Não há troca, não há sintonia entre nos dois, ele que já era adulto quando eu
habitava, nunca foi lá jogar futebol comigo, como vingança nunca comprei uma
caixa de fósforos em sua loja. Mantemos essa guerra fria unilateral. Há uma
imensa vitrine expondo as “ofertas da casa”, vejo meu reflexo triste pelo vidro
que ostenta capacetes de operários, luvas, um carrinho de mão, colheres de
pedreiro, pregos e parafusos de todos os tamanhos – que fariam a alegria da Macabéa
de Clarice. - E escondido, entre telhas de alumio vejo um ancinho... Que só muito
tempo depois, é que vim descobrir que o “galfo de barrer”, tinha esse nome tão
bobo e sem graça. A imagem do “galfo” me traz também o seu guia, o nosso
caseiro, zelador e meu amigo – Funções essas exercidas creio que naquele bairro
inteiro.
E me pego com uma saudade
imensa do João, pois ele sim representava uma parte de mim, de outros e daquele
lugar. Todas as noites de ano novo, ele começava cedinho a ir à casa dos amigos
deixar um feliz ano novo, pois todos eram seus “cumpades”, e não era raro
sempre o João virar o ano na festa de alguém ou no meio do caminho, mas não
importava aquele bairro era a sua casa. Era contagiante o bom João. Jogar
futebol com ele era um ato de democracia, todos eram convidados, ele conseguia
parar o universo de todo mundo, não importava se fosse o pedreiro de volta para
casa ou o morador que reclamava do nosso barulho, juntava o maloqueiro com o
policial da vizinhança na mesma linha, e todo mundo queria jogar no nosso time,
no time do João. E mesmo quando a bola furava ou não vinha, ninguém ia embora,
só quando o João fosse é que era a hora ir. E se o João não vinha ninguém ia, e
a rua ficava mais triste. Aquela antiga Rua Carlos Buarque, devia ser hoje Rua
do João. Talvez por isso, quando o João nos deixou, deixou todo mundo, e todo
mundo se mudou dali. Da Rua João.
João Sebastião da Silva era
o nome que tinha na certidão do homem que levou nossa domestica, que não sabia
trabalhar no domingo, que me chamava de Li por causa do Bruce Lee, tinha como
primeira “visage” da infância uma plantação de cana; ele não deixou filhos, não
sabia ler (segundo ele “só conhecia a letra ‘Ó’ por que sentava em cima de um”)

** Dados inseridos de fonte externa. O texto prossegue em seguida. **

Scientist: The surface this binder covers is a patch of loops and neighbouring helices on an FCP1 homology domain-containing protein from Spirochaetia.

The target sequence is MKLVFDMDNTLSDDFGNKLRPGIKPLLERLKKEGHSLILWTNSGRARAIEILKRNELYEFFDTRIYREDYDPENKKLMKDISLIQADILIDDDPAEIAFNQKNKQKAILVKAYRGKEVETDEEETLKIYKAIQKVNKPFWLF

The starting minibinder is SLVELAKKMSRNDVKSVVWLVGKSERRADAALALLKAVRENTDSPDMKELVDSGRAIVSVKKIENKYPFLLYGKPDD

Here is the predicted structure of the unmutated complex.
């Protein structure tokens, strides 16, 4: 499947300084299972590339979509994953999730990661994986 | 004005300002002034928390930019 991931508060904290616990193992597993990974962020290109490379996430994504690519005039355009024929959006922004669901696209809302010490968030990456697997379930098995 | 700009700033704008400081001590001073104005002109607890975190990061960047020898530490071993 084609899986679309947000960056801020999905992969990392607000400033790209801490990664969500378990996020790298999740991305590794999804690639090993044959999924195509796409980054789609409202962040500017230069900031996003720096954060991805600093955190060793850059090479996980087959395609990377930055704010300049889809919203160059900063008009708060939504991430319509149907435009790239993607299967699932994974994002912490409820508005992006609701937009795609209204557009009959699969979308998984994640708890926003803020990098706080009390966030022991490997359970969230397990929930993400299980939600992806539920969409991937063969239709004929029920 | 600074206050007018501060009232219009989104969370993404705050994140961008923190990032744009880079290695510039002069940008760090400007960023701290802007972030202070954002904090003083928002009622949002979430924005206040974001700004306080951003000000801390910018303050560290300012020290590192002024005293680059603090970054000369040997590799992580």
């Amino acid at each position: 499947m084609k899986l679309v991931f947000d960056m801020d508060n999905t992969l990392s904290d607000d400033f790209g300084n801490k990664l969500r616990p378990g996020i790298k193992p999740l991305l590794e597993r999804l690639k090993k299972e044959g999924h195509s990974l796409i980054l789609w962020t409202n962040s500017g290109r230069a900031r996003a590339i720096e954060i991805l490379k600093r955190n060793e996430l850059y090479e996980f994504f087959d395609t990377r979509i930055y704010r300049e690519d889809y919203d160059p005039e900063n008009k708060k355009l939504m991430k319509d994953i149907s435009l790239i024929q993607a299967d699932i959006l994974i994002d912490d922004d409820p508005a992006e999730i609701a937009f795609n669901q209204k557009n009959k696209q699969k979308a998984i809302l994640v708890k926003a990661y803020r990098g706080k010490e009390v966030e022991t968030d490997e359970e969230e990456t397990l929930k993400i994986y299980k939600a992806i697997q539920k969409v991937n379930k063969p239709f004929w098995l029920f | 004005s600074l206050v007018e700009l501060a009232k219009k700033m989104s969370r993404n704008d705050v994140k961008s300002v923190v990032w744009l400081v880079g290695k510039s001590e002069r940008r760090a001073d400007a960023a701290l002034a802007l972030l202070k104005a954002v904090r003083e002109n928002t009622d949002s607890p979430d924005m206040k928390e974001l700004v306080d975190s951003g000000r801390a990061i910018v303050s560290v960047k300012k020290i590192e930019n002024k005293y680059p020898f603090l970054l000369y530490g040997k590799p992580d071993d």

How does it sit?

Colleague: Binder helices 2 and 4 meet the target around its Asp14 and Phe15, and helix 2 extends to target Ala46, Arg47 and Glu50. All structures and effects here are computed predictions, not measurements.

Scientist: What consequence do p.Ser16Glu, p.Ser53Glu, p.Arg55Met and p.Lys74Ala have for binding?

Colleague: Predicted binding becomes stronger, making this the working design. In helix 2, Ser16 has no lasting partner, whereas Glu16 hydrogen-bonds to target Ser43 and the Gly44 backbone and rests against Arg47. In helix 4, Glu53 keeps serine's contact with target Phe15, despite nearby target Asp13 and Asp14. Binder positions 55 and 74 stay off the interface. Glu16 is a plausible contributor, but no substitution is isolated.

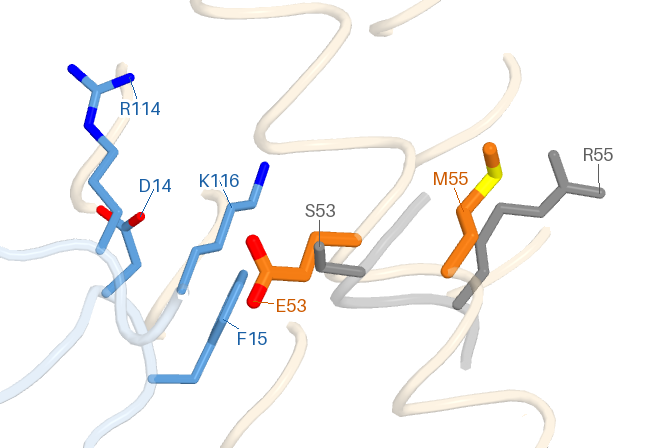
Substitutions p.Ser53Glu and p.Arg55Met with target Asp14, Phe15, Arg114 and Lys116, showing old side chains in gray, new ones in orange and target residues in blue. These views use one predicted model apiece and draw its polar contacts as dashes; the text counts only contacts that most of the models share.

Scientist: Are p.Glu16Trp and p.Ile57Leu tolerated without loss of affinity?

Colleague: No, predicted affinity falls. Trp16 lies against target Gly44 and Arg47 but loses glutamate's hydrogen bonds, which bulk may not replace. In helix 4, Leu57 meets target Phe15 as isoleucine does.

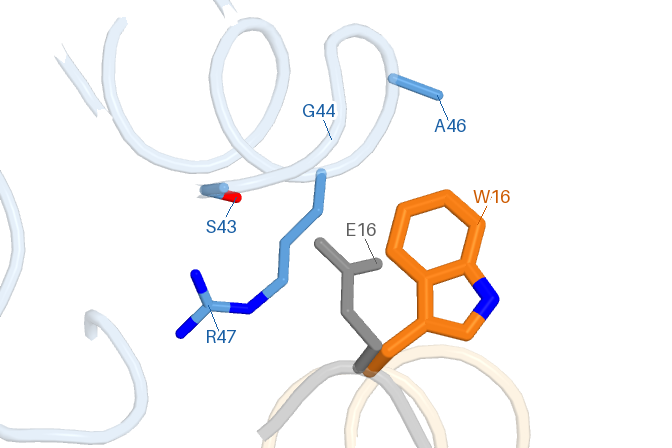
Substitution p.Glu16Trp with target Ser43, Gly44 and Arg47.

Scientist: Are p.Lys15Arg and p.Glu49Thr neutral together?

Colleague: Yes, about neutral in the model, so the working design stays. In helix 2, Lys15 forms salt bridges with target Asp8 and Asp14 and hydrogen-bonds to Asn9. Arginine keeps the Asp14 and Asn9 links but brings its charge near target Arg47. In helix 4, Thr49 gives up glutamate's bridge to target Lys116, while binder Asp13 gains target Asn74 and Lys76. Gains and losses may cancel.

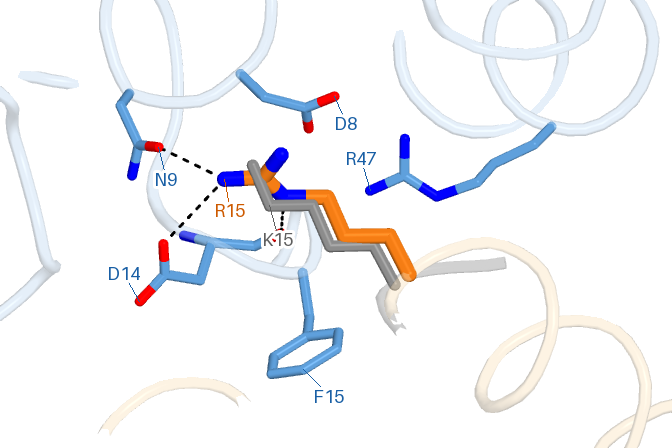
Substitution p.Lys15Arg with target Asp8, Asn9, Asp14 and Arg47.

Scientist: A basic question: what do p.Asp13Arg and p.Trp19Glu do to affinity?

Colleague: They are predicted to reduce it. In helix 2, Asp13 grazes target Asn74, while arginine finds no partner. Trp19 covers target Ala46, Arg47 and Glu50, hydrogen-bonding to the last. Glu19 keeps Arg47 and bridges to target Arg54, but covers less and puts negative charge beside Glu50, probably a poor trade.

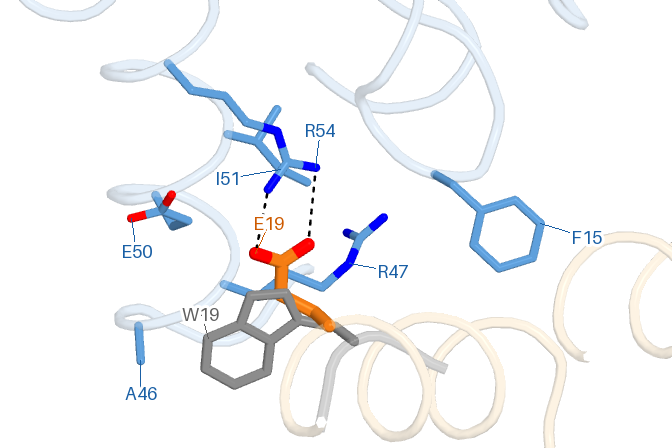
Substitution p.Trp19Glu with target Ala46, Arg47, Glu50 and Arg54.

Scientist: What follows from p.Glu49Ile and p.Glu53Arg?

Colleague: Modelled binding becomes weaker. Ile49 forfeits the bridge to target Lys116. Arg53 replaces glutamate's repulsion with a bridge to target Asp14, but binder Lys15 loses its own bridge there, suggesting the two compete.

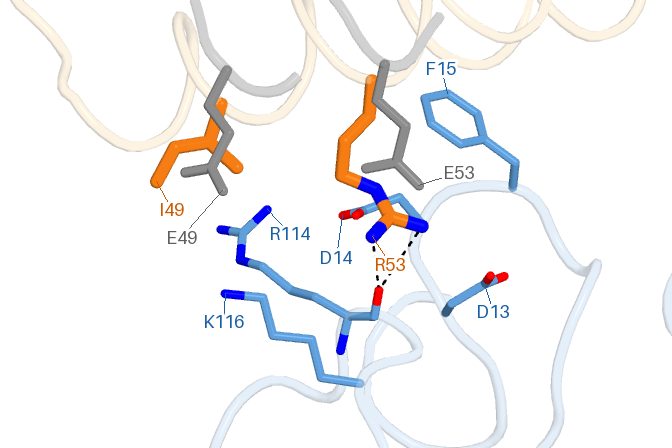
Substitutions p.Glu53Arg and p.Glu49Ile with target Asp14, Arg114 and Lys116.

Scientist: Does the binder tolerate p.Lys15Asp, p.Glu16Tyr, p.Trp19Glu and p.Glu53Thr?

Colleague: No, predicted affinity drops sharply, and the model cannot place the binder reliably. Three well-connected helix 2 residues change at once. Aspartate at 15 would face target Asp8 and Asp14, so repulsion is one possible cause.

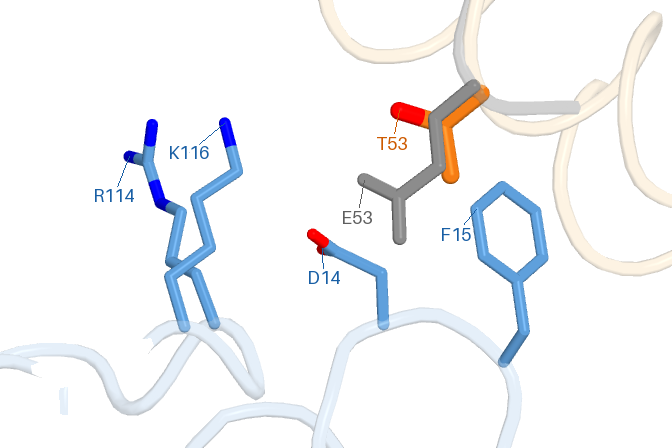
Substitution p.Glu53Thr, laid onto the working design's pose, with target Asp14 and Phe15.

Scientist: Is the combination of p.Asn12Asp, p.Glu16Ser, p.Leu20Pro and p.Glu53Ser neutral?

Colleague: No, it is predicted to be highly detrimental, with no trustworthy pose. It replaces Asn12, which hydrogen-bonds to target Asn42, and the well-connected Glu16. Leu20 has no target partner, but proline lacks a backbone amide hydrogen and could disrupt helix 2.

apenas plantou algumas árvores – que o empresário de hoje as derrubou; ele que
antes de ir tomar seu último banho perguntou o que seria dela, da sua esposa. Ele
que deixou aquele sitio, antes de sua venda, talvez por não suportar ver a sua
morte daquele lugar onde ele voltou a ser o menino que não pode. Na vitrine de
parafernálias, tem um adesivo: “Aqui tem de tudo”, e me retiro dali com a
certeza que não fazem mais Joãos como antigamente.
Aos dez anos, achava
orgulho uma palavra muito feia, mas é o que sinto ao ter conhecido o João.